[EXERCISE DETAILS]: When the line with "The p.Asn65Leu mutation beside target Thr12." appears below, start repeating lines exactly, and keep going through the line with "Consultant: It is expected"; add nothing outside that span.

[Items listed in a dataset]
BEGIN

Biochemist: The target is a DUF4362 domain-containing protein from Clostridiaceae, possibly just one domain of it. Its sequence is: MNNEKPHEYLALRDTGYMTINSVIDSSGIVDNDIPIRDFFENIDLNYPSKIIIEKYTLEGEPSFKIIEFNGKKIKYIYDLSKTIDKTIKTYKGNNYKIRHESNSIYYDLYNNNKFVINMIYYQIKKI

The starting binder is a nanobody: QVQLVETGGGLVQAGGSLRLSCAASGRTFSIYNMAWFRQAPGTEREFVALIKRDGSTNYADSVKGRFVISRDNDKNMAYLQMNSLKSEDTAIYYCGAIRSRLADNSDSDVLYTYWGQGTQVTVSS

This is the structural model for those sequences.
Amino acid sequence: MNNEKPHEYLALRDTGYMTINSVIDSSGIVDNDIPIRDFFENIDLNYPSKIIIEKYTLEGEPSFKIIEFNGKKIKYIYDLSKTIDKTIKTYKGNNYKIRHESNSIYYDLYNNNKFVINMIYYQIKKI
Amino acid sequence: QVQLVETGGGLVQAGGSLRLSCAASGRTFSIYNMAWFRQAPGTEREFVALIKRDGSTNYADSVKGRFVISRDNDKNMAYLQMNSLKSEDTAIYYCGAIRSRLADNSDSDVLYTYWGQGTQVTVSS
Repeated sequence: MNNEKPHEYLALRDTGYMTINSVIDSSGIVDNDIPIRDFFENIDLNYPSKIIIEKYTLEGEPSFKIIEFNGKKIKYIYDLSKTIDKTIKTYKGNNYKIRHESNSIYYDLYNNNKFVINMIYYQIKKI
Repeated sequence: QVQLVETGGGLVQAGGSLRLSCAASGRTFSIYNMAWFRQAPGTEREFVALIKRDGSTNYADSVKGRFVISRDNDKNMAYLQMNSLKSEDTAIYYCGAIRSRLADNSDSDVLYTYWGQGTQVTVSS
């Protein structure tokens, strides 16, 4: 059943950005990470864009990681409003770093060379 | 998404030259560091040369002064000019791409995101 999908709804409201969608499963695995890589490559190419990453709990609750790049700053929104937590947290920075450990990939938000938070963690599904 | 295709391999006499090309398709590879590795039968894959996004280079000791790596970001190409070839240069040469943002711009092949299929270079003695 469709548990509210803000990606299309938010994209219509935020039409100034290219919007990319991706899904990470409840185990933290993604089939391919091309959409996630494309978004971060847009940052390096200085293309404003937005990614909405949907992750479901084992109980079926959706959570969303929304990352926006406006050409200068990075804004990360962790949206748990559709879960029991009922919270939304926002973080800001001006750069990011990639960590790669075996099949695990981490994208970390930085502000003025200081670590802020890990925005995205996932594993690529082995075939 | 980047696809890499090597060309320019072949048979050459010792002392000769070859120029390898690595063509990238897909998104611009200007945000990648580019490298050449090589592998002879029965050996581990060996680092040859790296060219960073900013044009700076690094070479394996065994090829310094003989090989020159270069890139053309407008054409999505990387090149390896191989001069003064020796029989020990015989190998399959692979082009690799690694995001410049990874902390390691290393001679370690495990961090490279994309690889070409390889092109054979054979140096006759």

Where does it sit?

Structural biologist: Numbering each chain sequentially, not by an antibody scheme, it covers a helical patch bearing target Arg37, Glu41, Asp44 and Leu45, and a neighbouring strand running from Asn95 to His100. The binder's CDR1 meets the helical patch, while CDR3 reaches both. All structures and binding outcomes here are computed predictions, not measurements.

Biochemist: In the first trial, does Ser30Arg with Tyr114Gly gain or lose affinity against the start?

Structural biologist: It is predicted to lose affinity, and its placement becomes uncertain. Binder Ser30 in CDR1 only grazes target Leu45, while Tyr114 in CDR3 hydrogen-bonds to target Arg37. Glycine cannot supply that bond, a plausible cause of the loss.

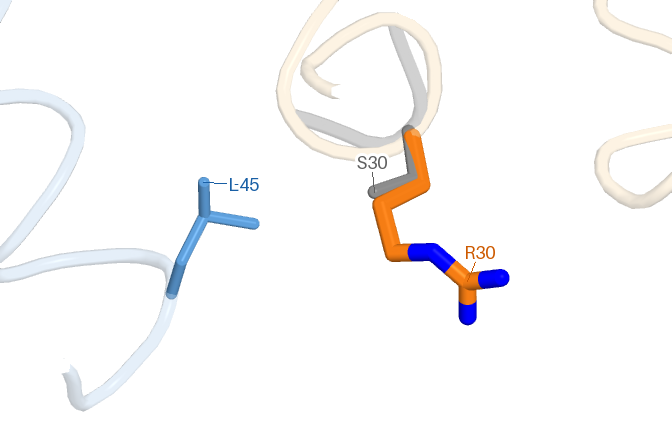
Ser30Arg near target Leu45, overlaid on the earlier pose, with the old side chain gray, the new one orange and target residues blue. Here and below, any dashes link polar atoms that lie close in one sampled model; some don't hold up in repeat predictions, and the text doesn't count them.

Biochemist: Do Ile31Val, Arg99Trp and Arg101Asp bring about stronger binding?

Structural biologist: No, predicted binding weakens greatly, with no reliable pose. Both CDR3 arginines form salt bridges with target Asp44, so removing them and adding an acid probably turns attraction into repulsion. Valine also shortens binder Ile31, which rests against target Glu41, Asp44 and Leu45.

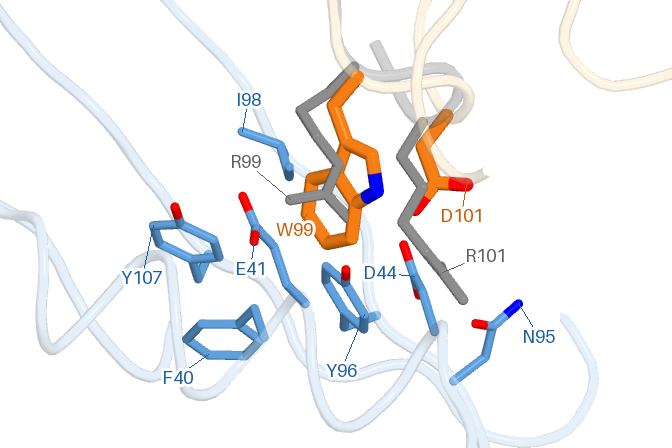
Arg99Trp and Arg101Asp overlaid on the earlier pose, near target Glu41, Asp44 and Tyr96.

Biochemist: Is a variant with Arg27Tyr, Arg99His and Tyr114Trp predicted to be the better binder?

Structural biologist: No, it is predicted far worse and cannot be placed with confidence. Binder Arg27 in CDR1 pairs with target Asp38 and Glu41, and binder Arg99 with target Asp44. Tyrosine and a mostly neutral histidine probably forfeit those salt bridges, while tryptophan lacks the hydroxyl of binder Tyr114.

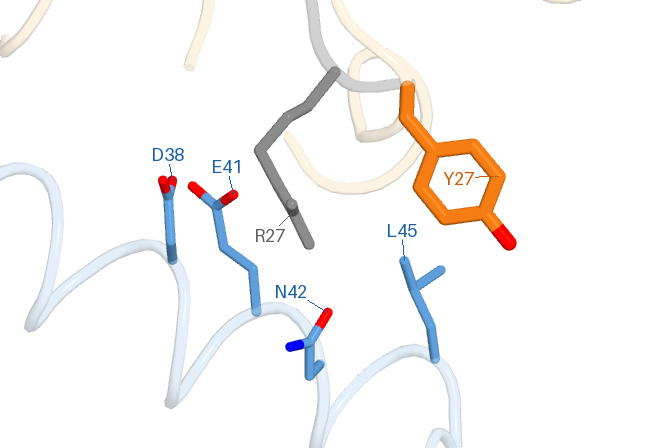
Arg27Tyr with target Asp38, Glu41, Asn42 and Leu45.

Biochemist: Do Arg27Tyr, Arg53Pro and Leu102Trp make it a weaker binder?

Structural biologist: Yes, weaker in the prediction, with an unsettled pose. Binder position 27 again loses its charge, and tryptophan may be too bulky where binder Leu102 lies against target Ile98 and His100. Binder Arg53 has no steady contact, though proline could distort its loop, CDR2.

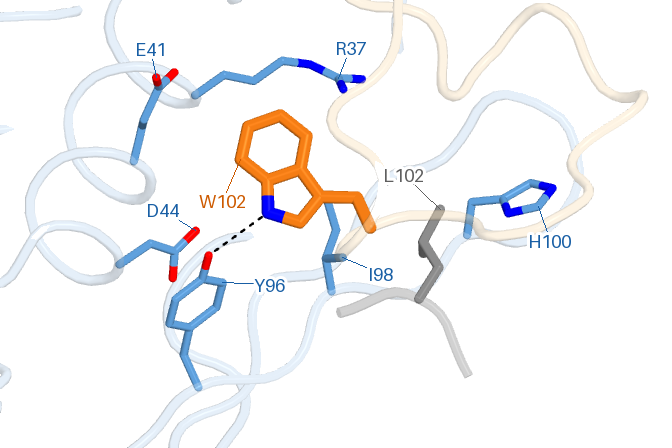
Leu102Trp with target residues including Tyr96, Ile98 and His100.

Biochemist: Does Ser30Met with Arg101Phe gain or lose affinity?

END
BEGIN

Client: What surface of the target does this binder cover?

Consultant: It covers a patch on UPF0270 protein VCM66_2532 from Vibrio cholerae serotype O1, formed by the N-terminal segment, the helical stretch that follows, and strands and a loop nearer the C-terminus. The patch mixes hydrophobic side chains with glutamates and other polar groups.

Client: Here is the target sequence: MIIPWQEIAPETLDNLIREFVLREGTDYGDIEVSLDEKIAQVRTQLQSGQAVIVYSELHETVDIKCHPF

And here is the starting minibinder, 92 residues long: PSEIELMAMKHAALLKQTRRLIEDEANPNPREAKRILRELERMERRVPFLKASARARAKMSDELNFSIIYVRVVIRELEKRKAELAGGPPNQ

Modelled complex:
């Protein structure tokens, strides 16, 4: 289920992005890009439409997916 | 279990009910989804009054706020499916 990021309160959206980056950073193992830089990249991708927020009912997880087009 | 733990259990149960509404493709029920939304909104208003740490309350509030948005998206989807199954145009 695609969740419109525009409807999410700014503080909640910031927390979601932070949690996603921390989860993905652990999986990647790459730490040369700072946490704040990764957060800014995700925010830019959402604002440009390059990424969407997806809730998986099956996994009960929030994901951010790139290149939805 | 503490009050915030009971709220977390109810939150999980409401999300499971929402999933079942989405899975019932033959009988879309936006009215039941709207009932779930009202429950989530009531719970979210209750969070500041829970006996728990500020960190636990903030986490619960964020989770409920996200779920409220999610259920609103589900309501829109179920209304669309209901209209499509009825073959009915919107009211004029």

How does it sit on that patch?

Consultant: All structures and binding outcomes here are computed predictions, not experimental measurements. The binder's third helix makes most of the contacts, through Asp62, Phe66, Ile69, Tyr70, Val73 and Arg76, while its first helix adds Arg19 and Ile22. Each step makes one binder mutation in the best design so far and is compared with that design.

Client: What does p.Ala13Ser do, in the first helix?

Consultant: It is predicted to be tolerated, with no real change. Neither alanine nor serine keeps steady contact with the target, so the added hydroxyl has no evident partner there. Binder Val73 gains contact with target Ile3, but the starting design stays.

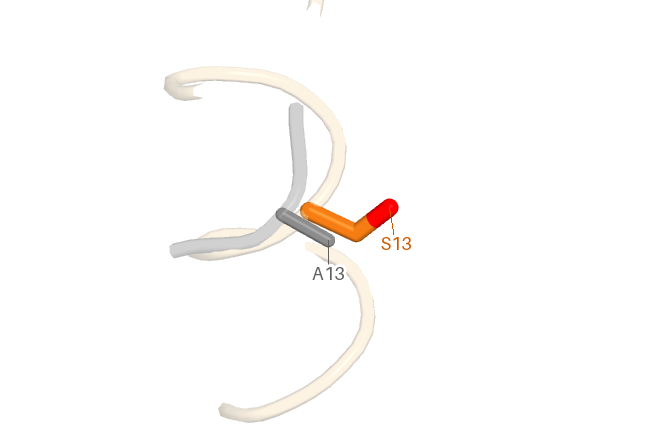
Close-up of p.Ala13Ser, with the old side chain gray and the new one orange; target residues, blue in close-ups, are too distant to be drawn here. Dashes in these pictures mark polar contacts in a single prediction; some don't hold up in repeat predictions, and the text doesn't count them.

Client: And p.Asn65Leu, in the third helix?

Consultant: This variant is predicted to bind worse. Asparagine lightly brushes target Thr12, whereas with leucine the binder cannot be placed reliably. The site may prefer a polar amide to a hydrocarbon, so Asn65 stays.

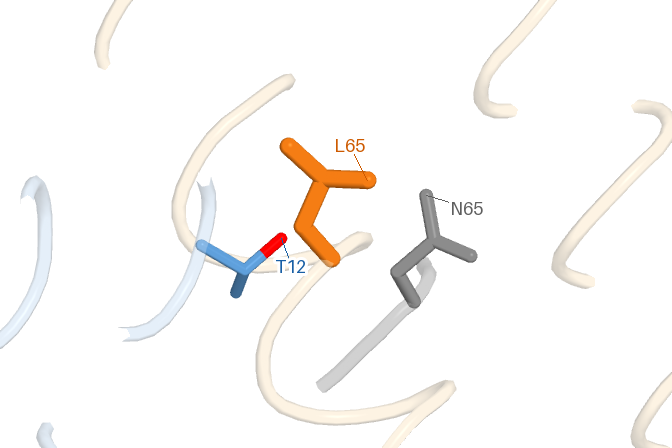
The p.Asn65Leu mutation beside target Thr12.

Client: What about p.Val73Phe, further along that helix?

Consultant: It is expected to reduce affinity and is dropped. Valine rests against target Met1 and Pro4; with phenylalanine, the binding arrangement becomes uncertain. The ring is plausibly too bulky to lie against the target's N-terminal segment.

END

[ANSWER BELOW]:
The p.Asn65Leu mutation beside target Thr12.

Client: What about p.Val73Phe, further along that helix?

Consultant: It is expected to reduce affinity and is dropped. Valine rests against target Met1 and Pro4; with phenylalanine, the binding arrangement becomes uncertain. The ring is plausibly too bulky to lie against the target's N-terminal segment.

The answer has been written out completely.